To achieve the aforementioned, we must at least maintain the present position of TRAI in the TRAI Act, 1997 relating to its recommendatory and tariff setting powers. The DoT and TRAI must not be seen as combative or oppositional, rather they should work together in the interest of citizens, consumers and the health of the telecom sector as a whole. As such, there must be no restriction on information sharing between the two, and if TRAI requires information to make certain recommendations, then DoT should be required to provide such information in order to lead to robust and comprehensive recommendations and subsequently, policy creation.

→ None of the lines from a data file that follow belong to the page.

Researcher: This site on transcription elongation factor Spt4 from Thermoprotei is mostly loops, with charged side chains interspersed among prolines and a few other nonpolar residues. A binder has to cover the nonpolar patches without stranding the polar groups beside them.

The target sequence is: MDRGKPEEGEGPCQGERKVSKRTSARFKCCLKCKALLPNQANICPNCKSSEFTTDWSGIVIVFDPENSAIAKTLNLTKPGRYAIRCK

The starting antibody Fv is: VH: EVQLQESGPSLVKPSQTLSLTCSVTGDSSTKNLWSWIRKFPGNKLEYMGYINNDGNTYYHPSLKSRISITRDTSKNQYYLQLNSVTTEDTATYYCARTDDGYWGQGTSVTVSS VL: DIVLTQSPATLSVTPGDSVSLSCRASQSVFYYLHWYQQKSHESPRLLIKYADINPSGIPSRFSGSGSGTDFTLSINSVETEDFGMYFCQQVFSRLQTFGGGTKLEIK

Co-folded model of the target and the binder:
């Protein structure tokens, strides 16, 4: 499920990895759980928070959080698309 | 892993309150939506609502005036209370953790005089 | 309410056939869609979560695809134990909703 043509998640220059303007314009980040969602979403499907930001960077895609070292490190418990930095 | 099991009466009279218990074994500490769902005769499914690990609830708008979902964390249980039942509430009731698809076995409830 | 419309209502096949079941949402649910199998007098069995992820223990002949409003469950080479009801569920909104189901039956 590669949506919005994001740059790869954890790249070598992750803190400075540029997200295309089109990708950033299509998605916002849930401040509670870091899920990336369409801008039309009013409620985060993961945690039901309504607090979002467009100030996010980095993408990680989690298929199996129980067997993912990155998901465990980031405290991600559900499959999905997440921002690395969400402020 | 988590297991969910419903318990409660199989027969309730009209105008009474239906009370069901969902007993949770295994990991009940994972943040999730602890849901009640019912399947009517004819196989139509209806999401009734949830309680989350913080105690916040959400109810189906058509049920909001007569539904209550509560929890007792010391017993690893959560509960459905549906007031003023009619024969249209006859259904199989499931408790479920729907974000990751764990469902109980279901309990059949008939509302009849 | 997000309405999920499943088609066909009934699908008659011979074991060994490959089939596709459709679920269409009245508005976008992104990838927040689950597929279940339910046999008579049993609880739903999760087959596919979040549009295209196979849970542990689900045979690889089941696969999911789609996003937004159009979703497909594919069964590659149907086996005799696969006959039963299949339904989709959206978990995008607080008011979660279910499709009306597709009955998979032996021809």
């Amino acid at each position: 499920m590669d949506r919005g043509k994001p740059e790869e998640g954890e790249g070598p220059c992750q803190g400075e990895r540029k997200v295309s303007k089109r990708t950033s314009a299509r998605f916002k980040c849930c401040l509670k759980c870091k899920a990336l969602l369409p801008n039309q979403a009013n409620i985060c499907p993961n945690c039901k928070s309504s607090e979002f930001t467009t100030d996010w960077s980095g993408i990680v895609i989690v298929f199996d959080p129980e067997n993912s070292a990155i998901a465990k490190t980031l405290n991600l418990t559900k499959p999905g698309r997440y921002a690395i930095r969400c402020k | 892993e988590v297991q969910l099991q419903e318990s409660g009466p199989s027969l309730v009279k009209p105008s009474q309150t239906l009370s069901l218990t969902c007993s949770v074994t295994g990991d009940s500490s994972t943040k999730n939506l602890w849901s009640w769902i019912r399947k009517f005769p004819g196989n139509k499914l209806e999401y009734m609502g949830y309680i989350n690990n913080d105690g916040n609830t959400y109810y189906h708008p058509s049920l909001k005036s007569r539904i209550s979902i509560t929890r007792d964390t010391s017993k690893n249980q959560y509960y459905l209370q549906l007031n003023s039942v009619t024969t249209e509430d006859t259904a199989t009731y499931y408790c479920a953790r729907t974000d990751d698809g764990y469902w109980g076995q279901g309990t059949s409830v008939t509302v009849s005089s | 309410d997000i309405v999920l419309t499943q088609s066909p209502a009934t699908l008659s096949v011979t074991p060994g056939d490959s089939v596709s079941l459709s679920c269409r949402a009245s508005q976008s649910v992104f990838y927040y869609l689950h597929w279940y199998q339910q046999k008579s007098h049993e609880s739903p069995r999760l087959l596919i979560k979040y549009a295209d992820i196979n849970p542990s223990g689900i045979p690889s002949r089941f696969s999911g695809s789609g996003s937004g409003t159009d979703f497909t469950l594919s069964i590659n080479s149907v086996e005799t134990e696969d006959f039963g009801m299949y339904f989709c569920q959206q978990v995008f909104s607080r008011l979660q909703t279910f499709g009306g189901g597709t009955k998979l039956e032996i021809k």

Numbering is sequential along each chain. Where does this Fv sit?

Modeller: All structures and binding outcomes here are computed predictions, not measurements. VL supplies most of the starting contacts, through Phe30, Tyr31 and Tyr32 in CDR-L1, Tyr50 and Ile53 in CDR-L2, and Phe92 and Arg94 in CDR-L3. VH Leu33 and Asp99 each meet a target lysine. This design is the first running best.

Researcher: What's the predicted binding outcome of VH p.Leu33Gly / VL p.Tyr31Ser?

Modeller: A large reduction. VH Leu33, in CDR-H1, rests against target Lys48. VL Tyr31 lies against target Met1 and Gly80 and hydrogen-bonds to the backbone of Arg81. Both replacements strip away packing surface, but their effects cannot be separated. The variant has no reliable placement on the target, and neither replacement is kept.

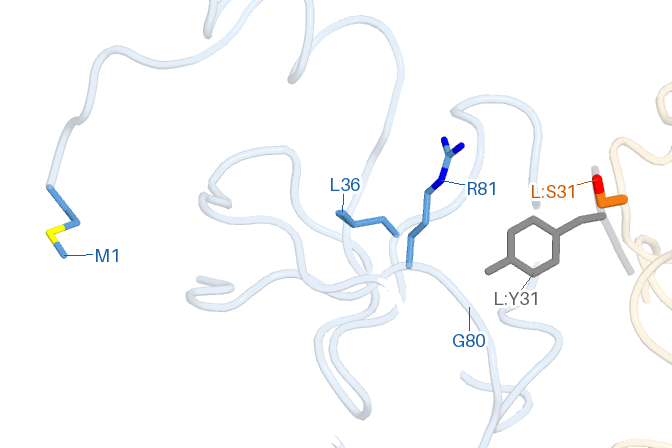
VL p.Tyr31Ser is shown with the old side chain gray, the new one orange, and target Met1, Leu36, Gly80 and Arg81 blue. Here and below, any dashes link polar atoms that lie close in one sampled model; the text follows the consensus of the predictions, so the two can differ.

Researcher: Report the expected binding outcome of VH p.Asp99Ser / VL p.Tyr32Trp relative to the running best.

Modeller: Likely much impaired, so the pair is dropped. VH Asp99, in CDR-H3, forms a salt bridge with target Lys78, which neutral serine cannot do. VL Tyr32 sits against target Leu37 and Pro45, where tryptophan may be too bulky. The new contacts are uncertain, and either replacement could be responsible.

The very essence of TRAI is its ability to determine tariffs for TSPs and it does so while keeping in mind the interests of the consumers and all the stakeholders involved. TRAI has adopted a very flexible approach on fixing tariff of telecom services like policy of forbearance subject to checks and balances, and such policy has an important role to play in making the tariffs of telecom services in India as being the cheapest in the world. It is imperative that this power remains unequivocally in the purview of TRAI. Additionally, the adjudicatory body that resolves disputes between the Government and private TSPs must be consolidated in a single, strong body, as we presently have, in the form of Telecom Disputes Settlement and Appellate Tribunal ("TDSAT"), and this must not be made subject to Government oversight. If the Draft Bill, 2022 grants the DoT the power to prescribe alternate appellate authorities for dispute resolution, other than the one prescribed under law, it could lead, not only to confusion and uncertainty, but also to the dilution of the separation of powers.

Additionally, it is imperative that TRAI is given more powers and teeth, taking inspiration from international jurisdictions and other markets/sectors of India, so that the Indian telecom sector is balanced, regulated and free of any bias, whims and fancies of the stakeholders involved.


In light of the aforementioned, we suggest that the essence of TRAI as an efficient and effective regulator should be maintained for the sake of the entire telecom infrastructure in India. The legislature must, while consolidating the revamped legal framework for the Indian telecom sector, keep this requirement in mind, and it is imperative that the Indian Telecommunications Act, 2022 be a legislation that strengthens TRAI as a regulator, rather than weaken its existing role. In our opinion, this will maintain a balance, and will be fruitful and productive for the nation.